La mancata distinzione tra l’attività pedagogica volta a insegnare dei contenuti scientifici e il fare ricerca rappresenta, d’altro canto, un maldestro tentativo di eludere i caratteri di vocazione e creazione che, per Ortega, sono costitutivi della scienza, la quale, «nel suo vero e proprio significato (…) è soltanto ricerca: porsi dei problemi, lavorare per risolverli e approdare a una soluzione»[115]. Il fatto che sia impartita o appresa non ha quindi nulla a che fare con il creare, ma rimane nell’ambito della trasmissione e assimilazione di conoscenze che sono parte del patrimonio culturale. Se, come detto in precedenza, l’illusione scientista era mossa dalla pretesa di rendere scienziato ogni studente, dimenticando di porre quest’ultimo al centro della prassi pedagogica e annullando la particolarità della scienza rispetto alle attività professionali, tale velleità utopistica si infrange contro ciò

che non può essere insegnato meccanicamente, e cioè quell’unica realtà della scienza che è la tragica attitudine del pensiero che crea se stesso con strenuo sforzo e che pertanto si rifiuta di riceverla in eredità[116].

È questo il “problema pedagogico” che Ortega non smetterà mai di sottolineare, nei suoi primi scritti fino alla maturità, e che riguarda non solo la scienza ma anche l’arte, vale a dire l’impossibilità di poter rendere tramite l’insegnamento questi ambiti del fare umano necessità e bisogni vitali per lo studente. Egli, nella gran maggioranza dei casi, potrà sentirle solo come imposizioni provenienti dall’esterno: sono pochi coloro che le vivono come un’esigenza interna alla quale dedicare ogni sforzo ed energia. La constatazione che «estudiar es, pues, algo constitutivamente contradictorio y falso»[117], poiché si obbliga lo studente a far qualcosa che non avverte come autenticamente proprio, deve guidare, secondo Ortega, non solo la riforma dell’università, ma quella di tutto l’insegnamento, che è stato ridotto alla trasmissione meccanica di un repertorio di idee morte, inassimilabili e che permangono come un corpo estraneo.
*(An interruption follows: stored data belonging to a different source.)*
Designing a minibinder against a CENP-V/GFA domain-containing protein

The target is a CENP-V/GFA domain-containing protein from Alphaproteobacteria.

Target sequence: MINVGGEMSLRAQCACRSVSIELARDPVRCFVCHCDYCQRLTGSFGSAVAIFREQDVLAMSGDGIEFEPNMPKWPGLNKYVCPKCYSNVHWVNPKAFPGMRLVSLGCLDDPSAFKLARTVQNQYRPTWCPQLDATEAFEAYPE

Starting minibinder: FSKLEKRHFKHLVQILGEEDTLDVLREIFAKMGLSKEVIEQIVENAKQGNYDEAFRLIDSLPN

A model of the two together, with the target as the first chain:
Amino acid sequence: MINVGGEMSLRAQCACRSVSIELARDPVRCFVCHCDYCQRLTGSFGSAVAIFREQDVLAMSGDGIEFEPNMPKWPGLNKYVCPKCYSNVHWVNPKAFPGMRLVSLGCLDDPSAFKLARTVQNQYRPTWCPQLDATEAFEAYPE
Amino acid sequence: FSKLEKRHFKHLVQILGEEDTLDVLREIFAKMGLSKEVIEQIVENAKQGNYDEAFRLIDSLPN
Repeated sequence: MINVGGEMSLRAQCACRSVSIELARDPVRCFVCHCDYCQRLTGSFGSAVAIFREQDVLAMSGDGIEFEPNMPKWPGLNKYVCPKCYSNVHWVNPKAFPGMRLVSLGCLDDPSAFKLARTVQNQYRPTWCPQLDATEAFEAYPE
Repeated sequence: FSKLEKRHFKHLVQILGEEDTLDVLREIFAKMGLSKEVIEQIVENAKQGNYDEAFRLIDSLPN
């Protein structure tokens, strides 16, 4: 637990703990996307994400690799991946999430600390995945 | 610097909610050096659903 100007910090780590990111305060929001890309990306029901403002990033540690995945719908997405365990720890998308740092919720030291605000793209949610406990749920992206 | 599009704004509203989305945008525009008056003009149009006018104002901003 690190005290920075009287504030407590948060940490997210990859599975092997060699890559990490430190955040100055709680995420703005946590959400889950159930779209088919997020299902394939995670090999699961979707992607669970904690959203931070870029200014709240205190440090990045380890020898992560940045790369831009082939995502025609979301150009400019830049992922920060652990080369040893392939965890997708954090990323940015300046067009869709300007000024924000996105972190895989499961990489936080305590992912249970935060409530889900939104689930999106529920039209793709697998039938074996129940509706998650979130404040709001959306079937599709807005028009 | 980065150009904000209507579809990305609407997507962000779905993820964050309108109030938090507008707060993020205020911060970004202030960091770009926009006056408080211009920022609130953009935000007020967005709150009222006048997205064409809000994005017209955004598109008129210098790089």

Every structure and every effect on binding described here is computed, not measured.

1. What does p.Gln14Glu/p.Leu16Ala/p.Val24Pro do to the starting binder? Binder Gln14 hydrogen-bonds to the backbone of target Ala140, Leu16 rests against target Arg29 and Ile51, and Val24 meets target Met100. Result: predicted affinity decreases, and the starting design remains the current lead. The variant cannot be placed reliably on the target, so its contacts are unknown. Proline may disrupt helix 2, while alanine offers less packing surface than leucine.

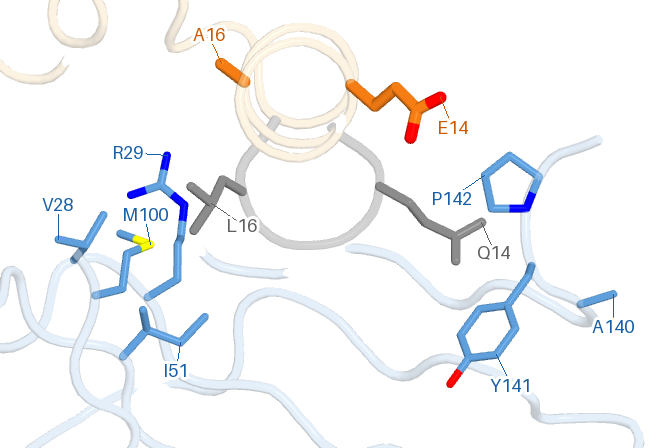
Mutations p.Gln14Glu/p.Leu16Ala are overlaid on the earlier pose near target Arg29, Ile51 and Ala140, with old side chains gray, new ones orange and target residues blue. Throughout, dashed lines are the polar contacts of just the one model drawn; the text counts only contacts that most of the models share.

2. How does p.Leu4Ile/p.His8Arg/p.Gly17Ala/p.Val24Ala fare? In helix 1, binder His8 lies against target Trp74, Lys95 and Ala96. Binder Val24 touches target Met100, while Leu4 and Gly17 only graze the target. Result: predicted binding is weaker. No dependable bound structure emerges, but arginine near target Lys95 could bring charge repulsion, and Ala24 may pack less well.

Di fronte a siffatta degenerazione, il filosofo fa appello al ritorno a una cultura che sia “un organo esistenziale”, a una selezione accurata e mirata degli insegnamenti per una valida preparazione professionale e al riconoscimento che «enseñar no es primaria y fundamentalmente sino enseñar la necesidad de una ciencia y no enseñar la ciencia cuya necesidad sea imposible hacer sentir al estudiante»[118].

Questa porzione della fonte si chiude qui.